The main thing I learned from this experience is that whether you have a positive or negative self-concept, or the totality of beliefs one holds about oneself (Rogers, 1961), can have a huge effect on how others perceive you and how you perceive others perceiving you. On my day of confidence, my self-concept became slightly more positive, which in turn caused me to perceive others actions as more positive. I acted with more confidence after this, which caused others to view me more positively and then treat me with more friendliness. As such, I created a sort of self-fulfilling prophecy in which my perception of others perceiving me eventually led others to behave in a manner in line with my expectations (Rosenthal & Jacobson, 1968). This phenomenon has led me to believe that the self-concept is essentially the maple syrup of social psychological concepts. Maple syrup is not a solid, so the molecules that form the liquid are capable of changing and rearranging in response to outside forces, no matter how slow-moving or gradual those changes may be. The self-concept can be modified, but it is a gradual process that must occur over time.

(n = 1,176)

References:

Buss, A. H. (1980). Self-consciousness and social anxiety. San Francisco: Freeman.

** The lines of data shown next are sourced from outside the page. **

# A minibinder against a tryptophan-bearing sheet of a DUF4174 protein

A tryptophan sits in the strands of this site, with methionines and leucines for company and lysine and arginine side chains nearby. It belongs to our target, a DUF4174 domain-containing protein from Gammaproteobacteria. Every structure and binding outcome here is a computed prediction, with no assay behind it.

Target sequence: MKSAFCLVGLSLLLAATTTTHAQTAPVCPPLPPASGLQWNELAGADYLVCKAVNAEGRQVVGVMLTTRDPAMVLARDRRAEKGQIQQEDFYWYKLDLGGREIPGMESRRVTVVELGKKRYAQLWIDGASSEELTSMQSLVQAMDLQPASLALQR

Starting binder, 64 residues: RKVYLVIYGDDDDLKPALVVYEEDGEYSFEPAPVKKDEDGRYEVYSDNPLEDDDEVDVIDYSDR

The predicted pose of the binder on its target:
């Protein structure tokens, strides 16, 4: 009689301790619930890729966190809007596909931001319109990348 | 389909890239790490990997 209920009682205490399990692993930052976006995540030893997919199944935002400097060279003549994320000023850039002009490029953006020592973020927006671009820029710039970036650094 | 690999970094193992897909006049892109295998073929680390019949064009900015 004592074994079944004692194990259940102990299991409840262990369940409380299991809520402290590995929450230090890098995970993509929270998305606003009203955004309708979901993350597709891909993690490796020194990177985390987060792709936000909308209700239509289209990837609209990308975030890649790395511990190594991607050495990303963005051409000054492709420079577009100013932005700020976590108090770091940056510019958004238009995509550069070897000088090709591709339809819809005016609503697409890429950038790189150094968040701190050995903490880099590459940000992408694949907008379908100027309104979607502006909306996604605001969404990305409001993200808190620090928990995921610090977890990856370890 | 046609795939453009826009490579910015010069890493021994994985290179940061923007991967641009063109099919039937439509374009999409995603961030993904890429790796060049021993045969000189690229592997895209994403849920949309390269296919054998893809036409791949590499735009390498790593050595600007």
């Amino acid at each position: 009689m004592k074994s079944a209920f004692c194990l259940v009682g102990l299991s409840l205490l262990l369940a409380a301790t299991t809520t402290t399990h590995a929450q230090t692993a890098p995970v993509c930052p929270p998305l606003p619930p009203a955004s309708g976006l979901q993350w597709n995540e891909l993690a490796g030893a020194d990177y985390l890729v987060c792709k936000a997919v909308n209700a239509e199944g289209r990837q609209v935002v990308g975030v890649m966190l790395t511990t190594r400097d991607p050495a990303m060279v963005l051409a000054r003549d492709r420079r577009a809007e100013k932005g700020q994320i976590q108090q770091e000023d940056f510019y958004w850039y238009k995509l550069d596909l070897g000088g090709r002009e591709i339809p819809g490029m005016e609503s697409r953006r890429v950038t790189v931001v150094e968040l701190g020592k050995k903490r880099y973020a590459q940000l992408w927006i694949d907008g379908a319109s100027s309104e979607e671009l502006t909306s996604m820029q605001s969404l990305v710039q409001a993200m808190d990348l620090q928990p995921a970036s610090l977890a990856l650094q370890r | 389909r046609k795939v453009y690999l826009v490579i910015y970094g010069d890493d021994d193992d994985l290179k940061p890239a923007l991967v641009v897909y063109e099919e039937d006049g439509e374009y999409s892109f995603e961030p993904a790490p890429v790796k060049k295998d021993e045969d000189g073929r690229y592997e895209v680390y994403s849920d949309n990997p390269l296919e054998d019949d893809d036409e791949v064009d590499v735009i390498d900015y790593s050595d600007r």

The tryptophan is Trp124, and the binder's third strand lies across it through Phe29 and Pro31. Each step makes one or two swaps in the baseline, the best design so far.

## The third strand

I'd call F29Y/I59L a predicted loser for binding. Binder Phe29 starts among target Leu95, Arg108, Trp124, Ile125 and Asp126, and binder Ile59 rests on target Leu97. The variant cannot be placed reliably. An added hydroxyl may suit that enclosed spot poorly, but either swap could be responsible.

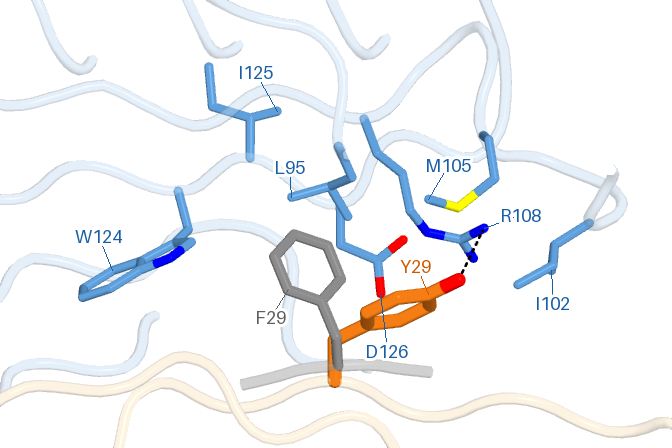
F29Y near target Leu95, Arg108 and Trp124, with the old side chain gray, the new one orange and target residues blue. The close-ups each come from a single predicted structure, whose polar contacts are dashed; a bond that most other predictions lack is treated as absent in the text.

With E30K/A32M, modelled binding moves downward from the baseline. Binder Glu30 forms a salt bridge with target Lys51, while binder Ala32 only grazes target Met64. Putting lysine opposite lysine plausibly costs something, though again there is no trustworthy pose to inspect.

Fenigstein, A., Scheier, M. F., & Buss, A. H. (1975). Public and private self-
consciousness: Assessment and theory. Journal of Consulting and Clinical Psychology, 43, 522–527.


Rogers, Carl R. (1961). On Becoming a Person: a Therapist’s View of
Psychotherapy. Boston: Houghton Mifflin.

Rosenthal, R., & Jacobson, L. (1968). Pygmalion in the classroom: Teacher expectation
and pupils’ intellectual development. New York: Holt, Rinehart and Winston.

Snyder, M. (1987). Public appearances/private realities: The psychology of self-
monitoring. New York: Freeman.

1 comment:

  1. I also chose to be a different person for a day. I along the same lines as you, chose to be more decisive and do things more for myself rather than others. I didn't really think/talk about the self-fulfilling prophecy within my blog but I completely agree with you (the maple syrup example if great). After my day of being a different person, I also reverted to my old self. I hope to change and actually become more decisive and more self-serving at times. However, as you point out, it is a gradual change that you must continual work on to achieve. This experience really opened my eyes to how other people perceive me, just like you and your interaction with the Starbucks barista (it is still hard for me to get over how much perception really effects the formation of our impressions). I hope that we can both achieve or effectively create the change we want to see within ourselves!